I am not sure of my credibility as the author of an article reviewing the past year in pensions. When I was asked just before March’s Budget whether I thought any pension changes would be announced, I replied: “Of course not, we are far too close to a general election for any real changes.” Famous last words.
In a nutshell 2014 has been something of an ‘in and out’ year for pensions. We are still trying to get as many people into schemes as we can by means of auto-enrolment, while also preparing to allow everyone the freedom to get out.
There are some other opposing distinctions to draw between the two policies. On one hand, auto-enrolment was originally mooted some years ago, and took 14 years to be implemented. On the other hand, I am pretty sure that the new regime announced by George Osborne in the Budget had a somewhat shorter run-in time.

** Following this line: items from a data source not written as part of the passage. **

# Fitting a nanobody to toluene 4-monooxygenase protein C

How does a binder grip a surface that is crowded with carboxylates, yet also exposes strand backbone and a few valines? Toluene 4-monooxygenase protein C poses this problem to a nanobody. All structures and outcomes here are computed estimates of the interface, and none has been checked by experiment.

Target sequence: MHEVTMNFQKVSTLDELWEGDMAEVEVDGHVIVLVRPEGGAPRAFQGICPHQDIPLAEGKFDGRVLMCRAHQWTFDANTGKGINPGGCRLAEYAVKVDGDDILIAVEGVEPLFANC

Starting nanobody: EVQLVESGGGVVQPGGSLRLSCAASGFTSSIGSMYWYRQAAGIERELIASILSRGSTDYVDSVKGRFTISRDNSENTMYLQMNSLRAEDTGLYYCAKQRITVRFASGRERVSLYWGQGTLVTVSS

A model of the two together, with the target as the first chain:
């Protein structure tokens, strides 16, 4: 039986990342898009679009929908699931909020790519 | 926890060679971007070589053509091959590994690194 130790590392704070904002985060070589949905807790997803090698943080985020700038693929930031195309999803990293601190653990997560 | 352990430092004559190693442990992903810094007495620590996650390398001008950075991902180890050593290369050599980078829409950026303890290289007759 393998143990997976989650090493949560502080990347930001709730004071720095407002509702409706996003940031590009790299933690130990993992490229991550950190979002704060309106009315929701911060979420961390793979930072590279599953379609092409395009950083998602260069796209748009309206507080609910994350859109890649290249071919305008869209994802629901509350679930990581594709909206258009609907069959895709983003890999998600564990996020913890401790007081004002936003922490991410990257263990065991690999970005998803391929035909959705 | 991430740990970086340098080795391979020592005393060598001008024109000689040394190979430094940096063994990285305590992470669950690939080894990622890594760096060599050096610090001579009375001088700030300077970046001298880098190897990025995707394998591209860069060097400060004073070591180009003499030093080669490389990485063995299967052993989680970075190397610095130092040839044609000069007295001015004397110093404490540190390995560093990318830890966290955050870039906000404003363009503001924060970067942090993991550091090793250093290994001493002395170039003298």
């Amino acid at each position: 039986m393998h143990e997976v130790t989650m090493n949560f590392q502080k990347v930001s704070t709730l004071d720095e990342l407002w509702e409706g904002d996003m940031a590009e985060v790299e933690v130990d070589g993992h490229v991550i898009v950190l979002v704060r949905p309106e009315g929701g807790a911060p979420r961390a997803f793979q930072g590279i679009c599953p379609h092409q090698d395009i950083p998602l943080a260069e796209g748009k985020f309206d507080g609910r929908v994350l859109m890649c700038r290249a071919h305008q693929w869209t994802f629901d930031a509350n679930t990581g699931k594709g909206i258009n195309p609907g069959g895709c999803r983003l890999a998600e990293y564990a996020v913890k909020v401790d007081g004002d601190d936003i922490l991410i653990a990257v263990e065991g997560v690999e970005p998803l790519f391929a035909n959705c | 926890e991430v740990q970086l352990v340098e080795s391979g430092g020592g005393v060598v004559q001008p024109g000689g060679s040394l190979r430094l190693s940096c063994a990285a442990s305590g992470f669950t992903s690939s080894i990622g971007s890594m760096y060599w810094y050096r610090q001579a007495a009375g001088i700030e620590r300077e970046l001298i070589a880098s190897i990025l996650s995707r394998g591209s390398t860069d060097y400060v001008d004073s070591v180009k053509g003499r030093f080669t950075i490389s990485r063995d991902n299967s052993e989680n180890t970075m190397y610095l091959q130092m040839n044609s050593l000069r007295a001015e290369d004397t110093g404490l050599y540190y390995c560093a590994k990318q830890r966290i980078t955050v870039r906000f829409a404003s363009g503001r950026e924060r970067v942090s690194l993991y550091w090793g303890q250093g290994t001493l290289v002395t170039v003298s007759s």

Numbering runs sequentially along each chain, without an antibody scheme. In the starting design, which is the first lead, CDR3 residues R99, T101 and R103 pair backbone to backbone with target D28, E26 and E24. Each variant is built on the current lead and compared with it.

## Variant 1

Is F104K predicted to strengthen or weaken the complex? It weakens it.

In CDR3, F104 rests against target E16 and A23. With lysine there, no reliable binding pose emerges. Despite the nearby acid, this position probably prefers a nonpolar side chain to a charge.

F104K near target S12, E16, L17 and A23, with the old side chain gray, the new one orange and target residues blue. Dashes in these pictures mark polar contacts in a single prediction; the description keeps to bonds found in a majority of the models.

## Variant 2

I will not dwell too much on auto-enrolment; the process continues, and as the staging dates of smaller employers have come along there have been more opt-outs, and instances of some companies not meeting staging deadlines. There have also been hints of a lack of capacity and talk of changes to some of the definitions.

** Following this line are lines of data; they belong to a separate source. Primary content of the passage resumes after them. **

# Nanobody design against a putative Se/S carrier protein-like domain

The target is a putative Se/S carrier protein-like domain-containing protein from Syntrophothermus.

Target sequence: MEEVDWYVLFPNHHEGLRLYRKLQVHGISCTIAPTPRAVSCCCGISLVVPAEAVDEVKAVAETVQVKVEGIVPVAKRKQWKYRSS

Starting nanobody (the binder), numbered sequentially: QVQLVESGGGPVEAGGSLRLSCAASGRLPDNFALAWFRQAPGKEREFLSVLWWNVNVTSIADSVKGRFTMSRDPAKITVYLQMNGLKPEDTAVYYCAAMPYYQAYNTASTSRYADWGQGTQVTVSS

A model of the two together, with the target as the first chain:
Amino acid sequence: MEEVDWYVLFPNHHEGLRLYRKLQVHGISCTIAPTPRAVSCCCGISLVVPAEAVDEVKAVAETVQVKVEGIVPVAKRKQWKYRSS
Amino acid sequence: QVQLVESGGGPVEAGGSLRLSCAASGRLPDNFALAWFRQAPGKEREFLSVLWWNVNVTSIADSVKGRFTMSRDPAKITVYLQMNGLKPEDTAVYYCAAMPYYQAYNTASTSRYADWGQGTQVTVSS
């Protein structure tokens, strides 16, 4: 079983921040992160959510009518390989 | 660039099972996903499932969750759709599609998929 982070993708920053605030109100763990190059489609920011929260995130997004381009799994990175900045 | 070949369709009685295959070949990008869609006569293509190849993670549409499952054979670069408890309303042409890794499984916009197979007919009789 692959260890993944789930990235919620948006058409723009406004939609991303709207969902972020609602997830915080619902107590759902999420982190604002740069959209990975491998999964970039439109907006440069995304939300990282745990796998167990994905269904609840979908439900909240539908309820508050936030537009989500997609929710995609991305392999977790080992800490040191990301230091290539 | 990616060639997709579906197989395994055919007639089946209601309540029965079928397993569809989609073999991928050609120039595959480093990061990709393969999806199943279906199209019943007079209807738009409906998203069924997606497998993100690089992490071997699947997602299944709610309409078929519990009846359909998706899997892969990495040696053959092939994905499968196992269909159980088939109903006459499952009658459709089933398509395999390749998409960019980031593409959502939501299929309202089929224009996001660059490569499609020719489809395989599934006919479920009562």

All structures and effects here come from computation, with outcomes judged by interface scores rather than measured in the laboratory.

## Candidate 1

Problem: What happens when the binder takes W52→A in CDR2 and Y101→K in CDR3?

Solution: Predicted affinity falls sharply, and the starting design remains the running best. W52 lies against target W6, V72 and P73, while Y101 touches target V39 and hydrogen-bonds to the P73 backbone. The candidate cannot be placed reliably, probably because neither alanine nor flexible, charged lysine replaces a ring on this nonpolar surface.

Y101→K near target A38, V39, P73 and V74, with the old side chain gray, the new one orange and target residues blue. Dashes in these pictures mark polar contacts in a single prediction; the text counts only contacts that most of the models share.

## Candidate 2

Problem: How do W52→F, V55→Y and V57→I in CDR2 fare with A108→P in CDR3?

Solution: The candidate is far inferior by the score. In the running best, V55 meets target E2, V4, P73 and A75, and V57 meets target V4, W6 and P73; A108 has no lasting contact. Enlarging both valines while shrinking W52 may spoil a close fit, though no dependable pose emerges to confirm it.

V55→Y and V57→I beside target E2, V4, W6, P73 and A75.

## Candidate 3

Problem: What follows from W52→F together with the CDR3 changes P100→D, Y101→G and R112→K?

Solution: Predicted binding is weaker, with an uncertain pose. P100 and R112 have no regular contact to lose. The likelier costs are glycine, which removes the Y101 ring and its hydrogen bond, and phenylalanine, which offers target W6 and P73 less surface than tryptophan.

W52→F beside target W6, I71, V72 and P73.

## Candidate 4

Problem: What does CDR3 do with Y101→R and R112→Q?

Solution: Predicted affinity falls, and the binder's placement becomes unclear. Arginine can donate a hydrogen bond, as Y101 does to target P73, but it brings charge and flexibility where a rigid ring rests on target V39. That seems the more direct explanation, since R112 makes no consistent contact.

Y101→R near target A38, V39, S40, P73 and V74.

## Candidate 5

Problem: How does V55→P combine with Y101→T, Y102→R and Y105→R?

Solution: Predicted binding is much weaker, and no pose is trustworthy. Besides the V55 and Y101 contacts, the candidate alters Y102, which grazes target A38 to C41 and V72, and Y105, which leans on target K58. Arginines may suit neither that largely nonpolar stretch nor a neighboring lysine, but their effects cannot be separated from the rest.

The big story from 2014 is undoubtedly the Budget statement from George Osborne announcing the new ‘pension freedoms’ regime to come into effect from April 2015.
The pensions world has not been the same since the announcement, and might never be the same again. Was it a fundamental clash of political philosophies – collective paternalism versus individual empowerment – or a more political move, with an election on the horizon and the need to attract the vote of the ‘grey’ market (and perhaps a little bit of extra tax on some early encashment)?

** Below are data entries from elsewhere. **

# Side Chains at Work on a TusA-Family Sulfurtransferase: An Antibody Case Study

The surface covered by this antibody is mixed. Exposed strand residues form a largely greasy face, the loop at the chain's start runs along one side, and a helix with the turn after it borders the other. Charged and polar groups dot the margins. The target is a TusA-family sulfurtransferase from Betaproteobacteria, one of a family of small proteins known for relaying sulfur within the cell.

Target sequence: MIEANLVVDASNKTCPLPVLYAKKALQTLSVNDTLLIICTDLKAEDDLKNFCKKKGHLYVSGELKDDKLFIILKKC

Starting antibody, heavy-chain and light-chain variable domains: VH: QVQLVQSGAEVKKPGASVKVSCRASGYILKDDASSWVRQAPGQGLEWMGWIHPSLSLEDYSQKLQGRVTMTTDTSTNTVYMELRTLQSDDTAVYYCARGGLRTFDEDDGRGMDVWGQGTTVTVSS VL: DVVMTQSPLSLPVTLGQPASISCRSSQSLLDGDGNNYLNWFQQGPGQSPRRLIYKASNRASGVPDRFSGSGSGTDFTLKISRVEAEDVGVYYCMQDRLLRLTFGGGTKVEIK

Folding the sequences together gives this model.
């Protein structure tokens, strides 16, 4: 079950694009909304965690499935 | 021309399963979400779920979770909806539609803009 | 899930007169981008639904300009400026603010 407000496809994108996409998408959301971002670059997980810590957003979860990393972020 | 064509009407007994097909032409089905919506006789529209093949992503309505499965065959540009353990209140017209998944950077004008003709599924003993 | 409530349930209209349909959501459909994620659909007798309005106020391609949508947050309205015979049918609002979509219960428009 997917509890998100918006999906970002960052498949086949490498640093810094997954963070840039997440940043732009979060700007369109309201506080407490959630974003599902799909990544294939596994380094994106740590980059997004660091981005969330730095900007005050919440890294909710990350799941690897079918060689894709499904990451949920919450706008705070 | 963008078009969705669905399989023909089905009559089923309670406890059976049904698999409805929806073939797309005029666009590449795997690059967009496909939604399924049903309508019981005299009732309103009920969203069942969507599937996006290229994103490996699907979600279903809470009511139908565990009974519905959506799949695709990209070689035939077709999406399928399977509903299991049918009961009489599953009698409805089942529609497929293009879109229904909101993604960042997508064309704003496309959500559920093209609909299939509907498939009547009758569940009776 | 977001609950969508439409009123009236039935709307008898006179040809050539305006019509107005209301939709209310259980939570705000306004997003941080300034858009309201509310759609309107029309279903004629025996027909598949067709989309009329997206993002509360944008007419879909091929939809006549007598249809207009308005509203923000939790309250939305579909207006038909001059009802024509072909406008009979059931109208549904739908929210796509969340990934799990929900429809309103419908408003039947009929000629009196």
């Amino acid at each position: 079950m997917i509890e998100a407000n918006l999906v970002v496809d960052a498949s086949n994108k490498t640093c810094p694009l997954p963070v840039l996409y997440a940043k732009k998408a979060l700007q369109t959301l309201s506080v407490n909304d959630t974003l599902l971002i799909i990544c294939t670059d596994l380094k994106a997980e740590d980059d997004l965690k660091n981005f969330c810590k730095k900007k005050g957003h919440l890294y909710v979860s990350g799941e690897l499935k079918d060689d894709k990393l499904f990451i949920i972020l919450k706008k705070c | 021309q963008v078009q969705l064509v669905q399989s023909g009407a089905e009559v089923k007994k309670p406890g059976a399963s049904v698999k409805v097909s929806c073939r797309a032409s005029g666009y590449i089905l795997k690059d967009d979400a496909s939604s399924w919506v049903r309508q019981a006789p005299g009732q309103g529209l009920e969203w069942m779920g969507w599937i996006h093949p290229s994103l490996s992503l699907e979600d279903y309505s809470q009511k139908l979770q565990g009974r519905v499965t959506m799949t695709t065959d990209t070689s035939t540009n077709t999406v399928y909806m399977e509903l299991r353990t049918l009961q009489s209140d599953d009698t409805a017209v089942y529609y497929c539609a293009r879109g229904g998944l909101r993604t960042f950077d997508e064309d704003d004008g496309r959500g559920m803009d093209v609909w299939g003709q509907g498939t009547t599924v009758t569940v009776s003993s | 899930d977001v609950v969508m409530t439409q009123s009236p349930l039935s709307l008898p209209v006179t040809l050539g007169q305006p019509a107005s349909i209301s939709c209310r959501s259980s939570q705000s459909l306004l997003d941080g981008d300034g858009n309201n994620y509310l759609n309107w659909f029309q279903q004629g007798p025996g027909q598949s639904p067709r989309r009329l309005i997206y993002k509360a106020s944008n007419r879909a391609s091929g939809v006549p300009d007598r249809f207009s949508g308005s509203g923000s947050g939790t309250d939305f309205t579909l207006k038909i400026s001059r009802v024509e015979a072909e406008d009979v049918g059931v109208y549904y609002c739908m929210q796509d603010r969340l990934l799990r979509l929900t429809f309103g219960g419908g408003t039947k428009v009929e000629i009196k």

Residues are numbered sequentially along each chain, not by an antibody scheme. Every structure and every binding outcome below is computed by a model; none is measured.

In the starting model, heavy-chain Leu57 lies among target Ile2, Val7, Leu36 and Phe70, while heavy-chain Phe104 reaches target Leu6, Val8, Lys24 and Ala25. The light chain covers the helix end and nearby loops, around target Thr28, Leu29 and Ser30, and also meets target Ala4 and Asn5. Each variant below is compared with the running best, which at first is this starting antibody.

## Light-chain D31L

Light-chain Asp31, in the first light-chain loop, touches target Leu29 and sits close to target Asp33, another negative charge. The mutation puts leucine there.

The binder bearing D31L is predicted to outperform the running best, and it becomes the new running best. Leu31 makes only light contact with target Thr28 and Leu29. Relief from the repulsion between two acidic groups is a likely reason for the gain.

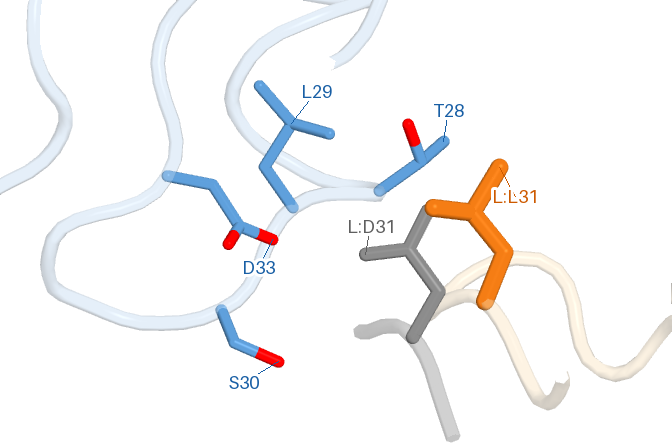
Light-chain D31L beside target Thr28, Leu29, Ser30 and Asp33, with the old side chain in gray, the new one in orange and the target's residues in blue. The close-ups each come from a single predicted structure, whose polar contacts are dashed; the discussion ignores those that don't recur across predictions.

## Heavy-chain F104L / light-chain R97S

The new pension regime has been a collection of mini-explosions: the guidance guarantee, the ‘death tax’, the effect on the annuity market, the likely effect on defined benefit pension schemes, potential mis-selling of investments… I am sure there will be more to come.
All this on the back of a chancellor’s statement reaffirming the situation that has existed now for a number of years – that is, there is no need to buy an annuity.
Need we have gone so far? In my discussions with advisers there has been a real groundswell of feeling that the interim rules of 150 per cent of GAD rates and the cut in minimum income requirement for flexible drawdown from £20,000 a year to £12,000 could well have been the basis of the new regime, which might not have dealt the annuity market such a blow.
So far we have had lots of vested interests, along with opinion and research showing variously how good or bad the new regime will be. Let us be honest – we will not know until we get there.
Never have I seen so many references to cats being let out of bags and babies being thrown out with the bathwater.